═══ Provided records

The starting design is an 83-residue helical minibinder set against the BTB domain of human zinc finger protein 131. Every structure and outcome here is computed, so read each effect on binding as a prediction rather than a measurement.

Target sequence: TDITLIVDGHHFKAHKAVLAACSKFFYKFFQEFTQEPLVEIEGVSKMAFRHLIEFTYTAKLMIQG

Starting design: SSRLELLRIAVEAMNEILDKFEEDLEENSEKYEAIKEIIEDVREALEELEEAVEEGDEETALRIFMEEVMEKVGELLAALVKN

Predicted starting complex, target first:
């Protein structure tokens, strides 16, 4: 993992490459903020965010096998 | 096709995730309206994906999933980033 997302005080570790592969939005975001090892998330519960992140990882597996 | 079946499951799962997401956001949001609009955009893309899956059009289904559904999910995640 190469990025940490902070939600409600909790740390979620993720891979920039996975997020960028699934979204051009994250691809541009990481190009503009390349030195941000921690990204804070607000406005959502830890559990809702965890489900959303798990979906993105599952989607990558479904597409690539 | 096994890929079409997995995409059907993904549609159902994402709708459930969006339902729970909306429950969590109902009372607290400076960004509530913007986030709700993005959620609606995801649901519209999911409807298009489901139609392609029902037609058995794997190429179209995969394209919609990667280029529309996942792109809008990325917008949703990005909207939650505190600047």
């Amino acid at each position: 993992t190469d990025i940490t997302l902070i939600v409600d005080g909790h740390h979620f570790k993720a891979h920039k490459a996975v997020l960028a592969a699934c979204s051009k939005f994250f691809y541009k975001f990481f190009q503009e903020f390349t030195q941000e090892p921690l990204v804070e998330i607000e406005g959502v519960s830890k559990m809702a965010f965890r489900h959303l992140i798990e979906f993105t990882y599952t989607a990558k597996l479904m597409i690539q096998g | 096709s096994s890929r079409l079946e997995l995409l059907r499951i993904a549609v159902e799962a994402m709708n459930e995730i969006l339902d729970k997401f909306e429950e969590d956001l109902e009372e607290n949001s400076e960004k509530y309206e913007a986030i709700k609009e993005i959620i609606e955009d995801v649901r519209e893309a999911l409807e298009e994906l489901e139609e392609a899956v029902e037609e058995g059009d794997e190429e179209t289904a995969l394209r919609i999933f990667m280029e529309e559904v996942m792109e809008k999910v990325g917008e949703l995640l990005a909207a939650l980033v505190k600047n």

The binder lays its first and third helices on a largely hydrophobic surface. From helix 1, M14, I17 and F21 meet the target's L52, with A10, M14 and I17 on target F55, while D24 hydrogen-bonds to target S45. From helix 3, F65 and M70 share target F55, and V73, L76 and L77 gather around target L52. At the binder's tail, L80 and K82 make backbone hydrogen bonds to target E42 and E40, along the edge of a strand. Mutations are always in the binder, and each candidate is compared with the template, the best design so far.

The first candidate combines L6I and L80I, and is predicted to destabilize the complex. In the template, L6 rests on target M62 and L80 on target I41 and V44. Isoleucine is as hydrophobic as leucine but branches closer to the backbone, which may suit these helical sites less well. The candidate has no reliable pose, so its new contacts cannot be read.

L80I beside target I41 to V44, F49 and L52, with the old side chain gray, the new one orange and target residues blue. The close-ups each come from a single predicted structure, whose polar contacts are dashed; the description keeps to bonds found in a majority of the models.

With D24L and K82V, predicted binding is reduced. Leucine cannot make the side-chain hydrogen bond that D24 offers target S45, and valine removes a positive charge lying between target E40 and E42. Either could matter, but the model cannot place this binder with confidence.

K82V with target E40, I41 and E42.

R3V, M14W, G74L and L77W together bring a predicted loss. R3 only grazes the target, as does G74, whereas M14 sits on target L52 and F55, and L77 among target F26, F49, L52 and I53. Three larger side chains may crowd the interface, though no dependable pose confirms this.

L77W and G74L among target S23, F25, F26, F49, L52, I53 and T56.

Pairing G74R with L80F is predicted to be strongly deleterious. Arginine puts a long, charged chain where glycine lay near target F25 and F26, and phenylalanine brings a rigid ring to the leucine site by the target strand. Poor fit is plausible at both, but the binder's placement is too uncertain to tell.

══════
═══ Provided records

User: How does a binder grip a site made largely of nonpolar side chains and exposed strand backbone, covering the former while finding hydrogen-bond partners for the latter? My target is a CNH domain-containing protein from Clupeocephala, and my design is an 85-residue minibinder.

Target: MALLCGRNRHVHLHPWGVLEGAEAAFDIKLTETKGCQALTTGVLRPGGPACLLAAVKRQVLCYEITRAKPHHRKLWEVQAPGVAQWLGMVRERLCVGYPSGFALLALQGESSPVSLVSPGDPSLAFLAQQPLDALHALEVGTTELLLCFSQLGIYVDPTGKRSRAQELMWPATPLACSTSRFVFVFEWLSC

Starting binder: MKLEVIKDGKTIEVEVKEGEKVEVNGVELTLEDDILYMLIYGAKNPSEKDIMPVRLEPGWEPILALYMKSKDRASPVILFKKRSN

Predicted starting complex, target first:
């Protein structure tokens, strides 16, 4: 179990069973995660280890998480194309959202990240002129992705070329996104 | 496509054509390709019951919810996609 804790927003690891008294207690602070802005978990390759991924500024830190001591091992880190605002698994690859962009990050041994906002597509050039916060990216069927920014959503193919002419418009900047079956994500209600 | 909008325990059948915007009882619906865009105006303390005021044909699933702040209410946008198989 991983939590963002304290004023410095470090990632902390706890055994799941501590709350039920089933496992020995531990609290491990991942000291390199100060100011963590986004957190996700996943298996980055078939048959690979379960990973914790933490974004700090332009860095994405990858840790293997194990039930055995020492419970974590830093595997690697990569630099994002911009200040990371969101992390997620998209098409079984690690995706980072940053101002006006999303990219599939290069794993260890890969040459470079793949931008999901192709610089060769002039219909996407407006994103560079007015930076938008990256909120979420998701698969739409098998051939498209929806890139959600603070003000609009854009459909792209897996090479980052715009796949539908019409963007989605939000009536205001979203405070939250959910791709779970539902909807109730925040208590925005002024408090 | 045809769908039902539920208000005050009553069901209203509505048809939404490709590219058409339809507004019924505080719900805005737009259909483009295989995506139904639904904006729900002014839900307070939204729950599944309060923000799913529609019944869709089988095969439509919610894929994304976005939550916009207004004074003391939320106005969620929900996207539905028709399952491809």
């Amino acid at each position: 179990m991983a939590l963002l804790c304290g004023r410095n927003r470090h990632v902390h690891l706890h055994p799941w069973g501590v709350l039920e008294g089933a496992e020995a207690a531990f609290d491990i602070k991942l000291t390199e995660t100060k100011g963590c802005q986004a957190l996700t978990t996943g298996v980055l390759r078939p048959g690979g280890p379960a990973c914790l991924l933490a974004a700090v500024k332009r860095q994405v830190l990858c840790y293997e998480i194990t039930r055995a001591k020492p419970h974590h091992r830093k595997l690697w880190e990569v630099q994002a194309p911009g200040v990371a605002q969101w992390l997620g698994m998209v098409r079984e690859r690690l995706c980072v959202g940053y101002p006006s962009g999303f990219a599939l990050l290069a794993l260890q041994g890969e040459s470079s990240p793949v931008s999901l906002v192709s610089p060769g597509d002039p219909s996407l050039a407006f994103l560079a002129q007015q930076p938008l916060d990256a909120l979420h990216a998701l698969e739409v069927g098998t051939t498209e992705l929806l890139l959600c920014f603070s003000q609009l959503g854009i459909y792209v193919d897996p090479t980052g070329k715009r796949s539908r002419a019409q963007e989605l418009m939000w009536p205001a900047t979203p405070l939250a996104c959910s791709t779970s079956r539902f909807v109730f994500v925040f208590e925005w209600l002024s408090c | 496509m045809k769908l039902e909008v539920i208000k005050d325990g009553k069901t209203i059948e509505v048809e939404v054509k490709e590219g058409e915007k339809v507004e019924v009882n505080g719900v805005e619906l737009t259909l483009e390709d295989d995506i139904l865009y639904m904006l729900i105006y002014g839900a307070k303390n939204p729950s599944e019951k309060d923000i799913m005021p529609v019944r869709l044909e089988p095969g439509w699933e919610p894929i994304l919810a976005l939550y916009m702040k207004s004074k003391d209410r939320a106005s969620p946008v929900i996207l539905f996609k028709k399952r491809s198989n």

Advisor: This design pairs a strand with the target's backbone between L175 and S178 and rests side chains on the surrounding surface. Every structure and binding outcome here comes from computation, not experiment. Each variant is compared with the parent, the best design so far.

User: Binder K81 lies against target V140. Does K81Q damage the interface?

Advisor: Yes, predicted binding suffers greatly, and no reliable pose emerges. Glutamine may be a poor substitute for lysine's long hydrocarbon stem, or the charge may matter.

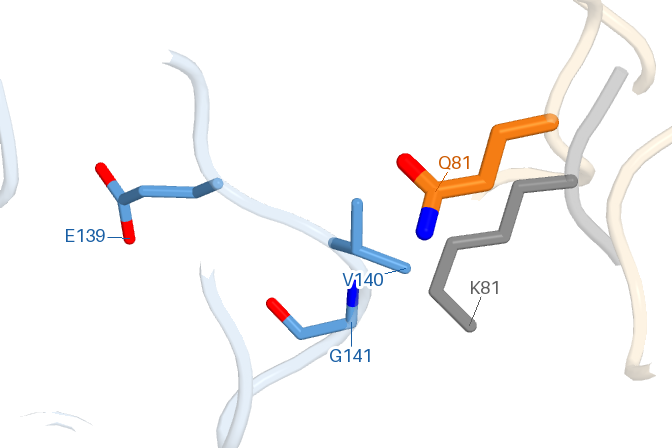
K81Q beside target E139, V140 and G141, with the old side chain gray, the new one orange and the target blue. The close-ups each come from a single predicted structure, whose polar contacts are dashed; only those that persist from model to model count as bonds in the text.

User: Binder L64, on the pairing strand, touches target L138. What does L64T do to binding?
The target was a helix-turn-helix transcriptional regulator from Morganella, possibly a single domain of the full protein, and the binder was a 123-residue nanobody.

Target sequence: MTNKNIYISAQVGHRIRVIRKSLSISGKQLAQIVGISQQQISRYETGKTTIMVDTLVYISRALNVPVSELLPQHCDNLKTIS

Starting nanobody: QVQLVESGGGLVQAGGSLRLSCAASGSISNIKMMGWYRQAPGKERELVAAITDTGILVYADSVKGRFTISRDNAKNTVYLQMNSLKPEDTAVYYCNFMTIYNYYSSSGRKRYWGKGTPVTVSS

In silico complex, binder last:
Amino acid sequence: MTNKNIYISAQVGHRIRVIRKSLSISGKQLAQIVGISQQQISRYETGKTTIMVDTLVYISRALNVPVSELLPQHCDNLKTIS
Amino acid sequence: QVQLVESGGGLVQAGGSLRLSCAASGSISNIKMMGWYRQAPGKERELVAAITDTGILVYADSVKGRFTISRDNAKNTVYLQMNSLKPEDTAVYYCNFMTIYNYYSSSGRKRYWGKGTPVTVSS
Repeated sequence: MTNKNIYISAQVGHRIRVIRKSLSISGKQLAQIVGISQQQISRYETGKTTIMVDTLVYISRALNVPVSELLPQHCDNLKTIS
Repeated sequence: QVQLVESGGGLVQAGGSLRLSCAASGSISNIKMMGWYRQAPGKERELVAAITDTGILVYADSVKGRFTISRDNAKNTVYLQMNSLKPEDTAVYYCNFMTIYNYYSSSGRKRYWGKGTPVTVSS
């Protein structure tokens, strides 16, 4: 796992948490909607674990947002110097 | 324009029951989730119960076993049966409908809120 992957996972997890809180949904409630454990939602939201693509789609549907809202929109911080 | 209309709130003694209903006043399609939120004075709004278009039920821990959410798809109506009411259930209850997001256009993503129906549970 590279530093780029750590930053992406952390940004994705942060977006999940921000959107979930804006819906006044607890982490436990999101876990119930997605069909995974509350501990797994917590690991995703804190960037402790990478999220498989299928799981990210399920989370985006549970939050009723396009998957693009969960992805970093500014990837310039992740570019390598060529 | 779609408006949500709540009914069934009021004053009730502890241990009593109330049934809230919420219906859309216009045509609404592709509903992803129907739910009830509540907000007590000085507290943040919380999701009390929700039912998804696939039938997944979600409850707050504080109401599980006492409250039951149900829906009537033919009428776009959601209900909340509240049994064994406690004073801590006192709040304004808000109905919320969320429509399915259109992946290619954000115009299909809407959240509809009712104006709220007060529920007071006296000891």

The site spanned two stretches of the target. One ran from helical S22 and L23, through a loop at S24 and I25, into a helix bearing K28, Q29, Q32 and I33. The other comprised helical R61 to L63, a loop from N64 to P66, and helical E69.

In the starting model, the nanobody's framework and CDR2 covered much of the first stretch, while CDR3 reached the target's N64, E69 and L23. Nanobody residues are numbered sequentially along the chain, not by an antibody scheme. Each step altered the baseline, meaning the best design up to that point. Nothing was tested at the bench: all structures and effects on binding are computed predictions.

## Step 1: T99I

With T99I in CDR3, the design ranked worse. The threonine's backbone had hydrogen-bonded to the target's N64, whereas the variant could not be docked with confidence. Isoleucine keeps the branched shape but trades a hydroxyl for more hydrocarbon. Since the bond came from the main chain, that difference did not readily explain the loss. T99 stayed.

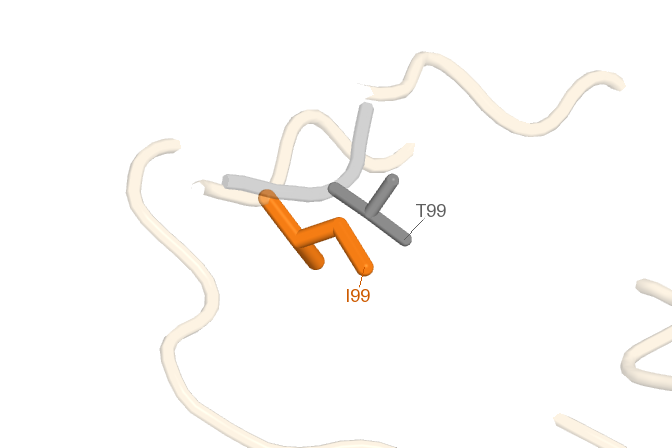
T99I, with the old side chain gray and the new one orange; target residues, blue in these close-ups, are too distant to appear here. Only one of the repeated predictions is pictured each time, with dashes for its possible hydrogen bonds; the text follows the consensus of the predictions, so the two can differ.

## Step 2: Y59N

══════

Starting from the data above, filter for lines with "interface" and copy each one.

R3V, M14W, G74L and L77W together bring a predicted loss. R3 only grazes the target, as does G74, whereas M14 sits on target L52 and F55, and L77 among target F26, F49, L52 and I53. Three larger side chains may crowd the interface, though no dependable pose confirms this.
User: Binder K81 lies against target V140. Does K81Q damage the interface?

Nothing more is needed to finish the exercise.